*** Opening PROVIDED ENTRIES ***

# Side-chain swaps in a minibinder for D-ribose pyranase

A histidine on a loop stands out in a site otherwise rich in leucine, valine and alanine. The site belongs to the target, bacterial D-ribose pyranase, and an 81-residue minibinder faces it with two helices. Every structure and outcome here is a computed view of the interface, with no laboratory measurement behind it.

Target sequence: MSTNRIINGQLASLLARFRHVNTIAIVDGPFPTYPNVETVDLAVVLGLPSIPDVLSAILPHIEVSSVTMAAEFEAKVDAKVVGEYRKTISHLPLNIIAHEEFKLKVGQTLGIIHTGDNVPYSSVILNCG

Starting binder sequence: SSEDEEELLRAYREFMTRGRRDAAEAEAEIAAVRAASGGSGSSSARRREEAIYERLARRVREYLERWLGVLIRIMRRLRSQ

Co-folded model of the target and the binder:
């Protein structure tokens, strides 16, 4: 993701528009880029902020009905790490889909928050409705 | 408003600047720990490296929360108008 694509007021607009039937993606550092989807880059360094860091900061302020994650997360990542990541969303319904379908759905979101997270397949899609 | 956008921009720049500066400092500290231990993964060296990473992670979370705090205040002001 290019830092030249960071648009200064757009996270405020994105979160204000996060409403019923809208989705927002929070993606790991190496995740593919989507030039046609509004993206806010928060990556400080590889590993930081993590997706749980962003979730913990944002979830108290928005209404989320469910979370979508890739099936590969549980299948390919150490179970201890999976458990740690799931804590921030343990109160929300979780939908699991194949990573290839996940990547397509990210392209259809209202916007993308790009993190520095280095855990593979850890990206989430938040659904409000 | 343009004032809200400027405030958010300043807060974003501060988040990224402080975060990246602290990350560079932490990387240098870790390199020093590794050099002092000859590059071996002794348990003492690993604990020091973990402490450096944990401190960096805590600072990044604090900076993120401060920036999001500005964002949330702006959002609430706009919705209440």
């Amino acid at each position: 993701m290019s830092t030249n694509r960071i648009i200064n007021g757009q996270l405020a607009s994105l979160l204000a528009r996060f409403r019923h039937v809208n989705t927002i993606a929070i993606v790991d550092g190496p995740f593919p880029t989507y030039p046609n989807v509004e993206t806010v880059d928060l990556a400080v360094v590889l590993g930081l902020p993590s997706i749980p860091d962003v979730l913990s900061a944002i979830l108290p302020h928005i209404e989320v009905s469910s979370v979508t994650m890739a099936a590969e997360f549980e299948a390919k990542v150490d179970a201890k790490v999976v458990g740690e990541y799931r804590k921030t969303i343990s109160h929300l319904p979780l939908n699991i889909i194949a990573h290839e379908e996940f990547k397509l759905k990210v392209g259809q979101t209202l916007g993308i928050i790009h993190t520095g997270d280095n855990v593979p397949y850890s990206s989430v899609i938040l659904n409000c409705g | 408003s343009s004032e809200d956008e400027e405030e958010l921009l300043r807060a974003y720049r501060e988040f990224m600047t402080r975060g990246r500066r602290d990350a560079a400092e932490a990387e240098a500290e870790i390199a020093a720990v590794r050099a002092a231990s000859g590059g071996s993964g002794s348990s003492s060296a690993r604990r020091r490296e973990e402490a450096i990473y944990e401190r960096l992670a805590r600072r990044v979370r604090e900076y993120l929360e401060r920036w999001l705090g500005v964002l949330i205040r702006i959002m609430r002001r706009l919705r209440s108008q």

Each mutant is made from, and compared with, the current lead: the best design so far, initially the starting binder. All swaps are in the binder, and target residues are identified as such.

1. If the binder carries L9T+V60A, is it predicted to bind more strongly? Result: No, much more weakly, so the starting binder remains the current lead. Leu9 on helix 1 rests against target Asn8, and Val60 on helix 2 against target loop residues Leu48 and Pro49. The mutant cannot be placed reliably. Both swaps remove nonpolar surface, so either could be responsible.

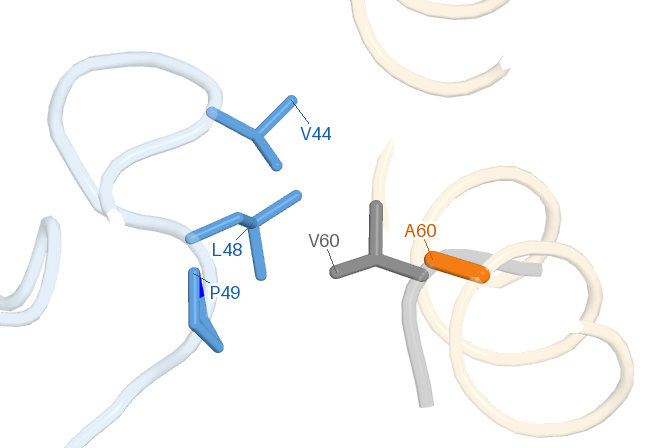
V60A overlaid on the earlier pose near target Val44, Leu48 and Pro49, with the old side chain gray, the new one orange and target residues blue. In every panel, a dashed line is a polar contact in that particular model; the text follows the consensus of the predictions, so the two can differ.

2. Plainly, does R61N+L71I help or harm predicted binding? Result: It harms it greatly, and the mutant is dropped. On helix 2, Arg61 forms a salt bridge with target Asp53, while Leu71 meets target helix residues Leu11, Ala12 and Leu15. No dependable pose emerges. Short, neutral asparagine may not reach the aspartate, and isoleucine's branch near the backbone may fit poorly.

*** Closing PROVIDED ENTRIES ***

Give back the records above word for word, minus any image they hold.

### SOLUTION FOR THIS PROBLEM
# Side-chain swaps in a minibinder for D-ribose pyranase

A histidine on a loop stands out in a site otherwise rich in leucine, valine and alanine. The site belongs to the target, bacterial D-ribose pyranase, and an 81-residue minibinder faces it with two helices. Every structure and outcome here is a computed view of the interface, with no laboratory measurement behind it.

Target sequence: MSTNRIINGQLASLLARFRHVNTIAIVDGPFPTYPNVETVDLAVVLGLPSIPDVLSAILPHIEVSSVTMAAEFEAKVDAKVVGEYRKTISHLPLNIIAHEEFKLKVGQTLGIIHTGDNVPYSSVILNCG

Starting binder sequence: SSEDEEELLRAYREFMTRGRRDAAEAEAEIAAVRAASGGSGSSSARRREEAIYERLARRVREYLERWLGVLIRIMRRLRSQ

Co-folded model of the target and the binder:
């Protein structure tokens, strides 16, 4: 993701528009880029902020009905790490889909928050409705 | 408003600047720990490296929360108008 694509007021607009039937993606550092989807880059360094860091900061302020994650997360990542990541969303319904379908759905979101997270397949899609 | 956008921009720049500066400092500290231990993964060296990473992670979370705090205040002001 290019830092030249960071648009200064757009996270405020994105979160204000996060409403019923809208989705927002929070993606790991190496995740593919989507030039046609509004993206806010928060990556400080590889590993930081993590997706749980962003979730913990944002979830108290928005209404989320469910979370979508890739099936590969549980299948390919150490179970201890999976458990740690799931804590921030343990109160929300979780939908699991194949990573290839996940990547397509990210392209259809209202916007993308790009993190520095280095855990593979850890990206989430938040659904409000 | 343009004032809200400027405030958010300043807060974003501060988040990224402080975060990246602290990350560079932490990387240098870790390199020093590794050099002092000859590059071996002794348990003492690993604990020091973990402490450096944990401190960096805590600072990044604090900076993120401060920036999001500005964002949330702006959002609430706009919705209440």
């Amino acid at each position: 993701m290019s830092t030249n694509r960071i648009i200064n007021g757009q996270l405020a607009s994105l979160l204000a528009r996060f409403r019923h039937v809208n989705t927002i993606a929070i993606v790991d550092g190496p995740f593919p880029t989507y030039p046609n989807v509004e993206t806010v880059d928060l990556a400080v360094v590889l590993g930081l902020p993590s997706i749980p860091d962003v979730l913990s900061a944002i979830l108290p302020h928005i209404e989320v009905s469910s979370v979508t994650m890739a099936a590969e997360f549980e299948a390919k990542v150490d179970a201890k790490v999976v458990g740690e990541y799931r804590k921030t969303i343990s109160h929300l319904p979780l939908n699991i889909i194949a990573h290839e379908e996940f990547k397509l759905k990210v392209g259809q979101t209202l916007g993308i928050i790009h993190t520095g997270d280095n855990v593979p397949y850890s990206s989430v899609i938040l659904n409000c409705g | 408003s343009s004032e809200d956008e400027e405030e958010l921009l300043r807060a974003y720049r501060e988040f990224m600047t402080r975060g990246r500066r602290d990350a560079a400092e932490a990387e240098a500290e870790i390199a020093a720990v590794r050099a002092a231990s000859g590059g071996s993964g002794s348990s003492s060296a690993r604990r020091r490296e973990e402490a450096i990473y944990e401190r960096l992670a805590r600072r990044v979370r604090e900076y993120l929360e401060r920036w999001l705090g500005v964002l949330i205040r702006i959002m609430r002001r706009l919705r209440s108008q």

Each mutant is made from, and compared with, the current lead: the best design so far, initially the starting binder. All swaps are in the binder, and target residues are identified as such.

1. If the binder carries L9T+V60A, is it predicted to bind more strongly? Result: No, much more weakly, so the starting binder remains the current lead. Leu9 on helix 1 rests against target Asn8, and Val60 on helix 2 against target loop residues Leu48 and Pro49. The mutant cannot be placed reliably. Both swaps remove nonpolar surface, so either could be responsible.

V60A overlaid on the earlier pose near target Val44, Leu48 and Pro49, with the old side chain gray, the new one orange and target residues blue. In every panel, a dashed line is a polar contact in that particular model; the text follows the consensus of the predictions, so the two can differ.

2. Plainly, does R61N+L71I help or harm predicted binding? Result: It harms it greatly, and the mutant is dropped. On helix 2, Arg61 forms a salt bridge with target Asp53, while Leu71 meets target helix residues Leu11, Ala12 and Leu15. No dependable pose emerges. Short, neutral asparagine may not reach the aspartate, and isoleucine's branch near the backbone may fit poorly.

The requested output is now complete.